Basic principles of good governance require that before a major new policy is implemented, especially one involving the health and welfare of children, serious plans should be prepared for implementation and consequences of the policy.
- Did anyone in the Trump administration make any plans to minimize the harm of family separation, including through training of officers engaged in the separation and temporary care of children in CBP custody, how to address serious health and mental concerns of separated children and parents, how to keep parents and children in communication with each other, and any other plans?
DHS and HHS did not have systems to track separated families before the “zero tolerance” memo was implemented and still do not have effective tracking systems
According to both the GAO and the HHS IG, DHS and HHS lacked integrated systems to track separated families. Therefore, HHS was often unaware that a child in their custody was separated from a parent and parents often spent weeks and sometimes months searching for their child. Furthermore, both the GAO and HHS IG noted that although some fixes have been implemented, many challenges remain.

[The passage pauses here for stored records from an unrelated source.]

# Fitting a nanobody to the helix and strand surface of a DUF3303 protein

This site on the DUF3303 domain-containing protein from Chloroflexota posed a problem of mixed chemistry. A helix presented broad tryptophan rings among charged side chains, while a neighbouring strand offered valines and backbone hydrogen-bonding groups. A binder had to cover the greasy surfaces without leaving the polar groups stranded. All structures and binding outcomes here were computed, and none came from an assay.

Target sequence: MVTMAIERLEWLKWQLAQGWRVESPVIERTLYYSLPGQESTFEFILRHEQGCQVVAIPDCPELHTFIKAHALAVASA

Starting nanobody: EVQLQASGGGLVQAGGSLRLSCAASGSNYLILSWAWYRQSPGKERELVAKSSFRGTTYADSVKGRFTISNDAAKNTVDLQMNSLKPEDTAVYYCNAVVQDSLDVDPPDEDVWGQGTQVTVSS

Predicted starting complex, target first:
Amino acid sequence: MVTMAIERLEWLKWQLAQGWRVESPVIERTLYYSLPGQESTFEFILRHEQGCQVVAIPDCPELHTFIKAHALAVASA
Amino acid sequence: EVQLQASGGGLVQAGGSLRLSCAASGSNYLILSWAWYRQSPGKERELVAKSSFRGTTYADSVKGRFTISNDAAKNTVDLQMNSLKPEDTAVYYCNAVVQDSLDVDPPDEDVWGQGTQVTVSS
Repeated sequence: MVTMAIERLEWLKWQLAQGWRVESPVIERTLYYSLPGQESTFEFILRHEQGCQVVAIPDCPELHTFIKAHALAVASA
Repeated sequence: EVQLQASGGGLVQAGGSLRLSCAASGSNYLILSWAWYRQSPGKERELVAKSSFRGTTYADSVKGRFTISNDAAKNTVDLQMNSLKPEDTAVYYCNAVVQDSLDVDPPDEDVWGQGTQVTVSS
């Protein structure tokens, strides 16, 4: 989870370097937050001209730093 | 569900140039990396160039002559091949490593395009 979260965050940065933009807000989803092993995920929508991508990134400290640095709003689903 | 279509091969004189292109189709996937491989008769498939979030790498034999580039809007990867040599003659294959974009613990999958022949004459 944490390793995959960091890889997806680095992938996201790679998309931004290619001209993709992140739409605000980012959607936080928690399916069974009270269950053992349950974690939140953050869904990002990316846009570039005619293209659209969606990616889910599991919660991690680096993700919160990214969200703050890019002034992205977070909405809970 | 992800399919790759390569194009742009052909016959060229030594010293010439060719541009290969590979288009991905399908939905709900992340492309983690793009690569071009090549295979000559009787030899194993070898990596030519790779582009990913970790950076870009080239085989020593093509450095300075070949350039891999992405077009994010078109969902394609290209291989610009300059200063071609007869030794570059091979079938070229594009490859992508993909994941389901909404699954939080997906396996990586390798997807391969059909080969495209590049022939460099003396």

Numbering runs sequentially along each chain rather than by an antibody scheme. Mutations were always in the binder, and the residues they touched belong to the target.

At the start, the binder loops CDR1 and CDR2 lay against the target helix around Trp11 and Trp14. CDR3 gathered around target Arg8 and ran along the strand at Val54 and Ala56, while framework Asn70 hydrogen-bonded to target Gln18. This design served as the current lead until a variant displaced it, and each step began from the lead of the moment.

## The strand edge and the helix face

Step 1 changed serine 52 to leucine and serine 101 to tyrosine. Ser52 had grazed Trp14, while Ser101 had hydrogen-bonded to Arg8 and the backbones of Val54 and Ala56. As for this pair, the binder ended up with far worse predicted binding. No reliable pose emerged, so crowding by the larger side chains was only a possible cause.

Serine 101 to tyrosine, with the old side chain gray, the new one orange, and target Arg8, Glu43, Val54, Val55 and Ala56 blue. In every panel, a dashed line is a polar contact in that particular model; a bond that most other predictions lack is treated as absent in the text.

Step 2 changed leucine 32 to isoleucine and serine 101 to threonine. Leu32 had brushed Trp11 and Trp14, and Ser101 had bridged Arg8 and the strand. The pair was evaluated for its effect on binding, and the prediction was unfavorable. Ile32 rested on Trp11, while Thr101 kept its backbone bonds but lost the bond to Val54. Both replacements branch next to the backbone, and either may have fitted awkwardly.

- What were the challenges that DHS, HHS, and families faced in remaining in communication due to failures to appropriately track families?
- Were there any systems in place to track families when the policy was first implemented?
- Have any fixes been made and what challenges remain? How will those challenges be addressed?
Unnecessary family separations continue today under dubious standards and with limited information flowing from DHS to HHS, who is entrusted with the care of separated children
According to the HHS IG, ORR received “at least 118 children separated by DHS…from July 1 through November 7, 2018” after the Trump family separation policy supposedly ended. They noted that from a child welfare perspective, some of the separations may not be justified. The HHS IG report found:
When a proposed sponsor (including a parent) has a criminal history, ORR policy is to evaluate the severity and type of crime and the length of time that has passed since the criminal act, along with any mitigating factors. ORR officials and staff noted that from a child welfare perspective, not all criminal history rises to a level that would preclude a child from being placed with his or her parent.
Furthermore, the HHS IG found that HHS often receives these separated children with little information on the reason for separation, impeding the ability for HHS “to determine the appropriate placement for a child….ORR officials stated that when DHS provided insufficiently detailed explanations for a child’s separation, ORR staff would contact DHS for followup information…[but] DHS did not always respond….”
- What standards and protocols are used when children are separated from parents?
- Were child welfare and family law experts consulted when those standards and protocols were developed?
- Is there a process for parents to appeal separation decisions that may not be justified?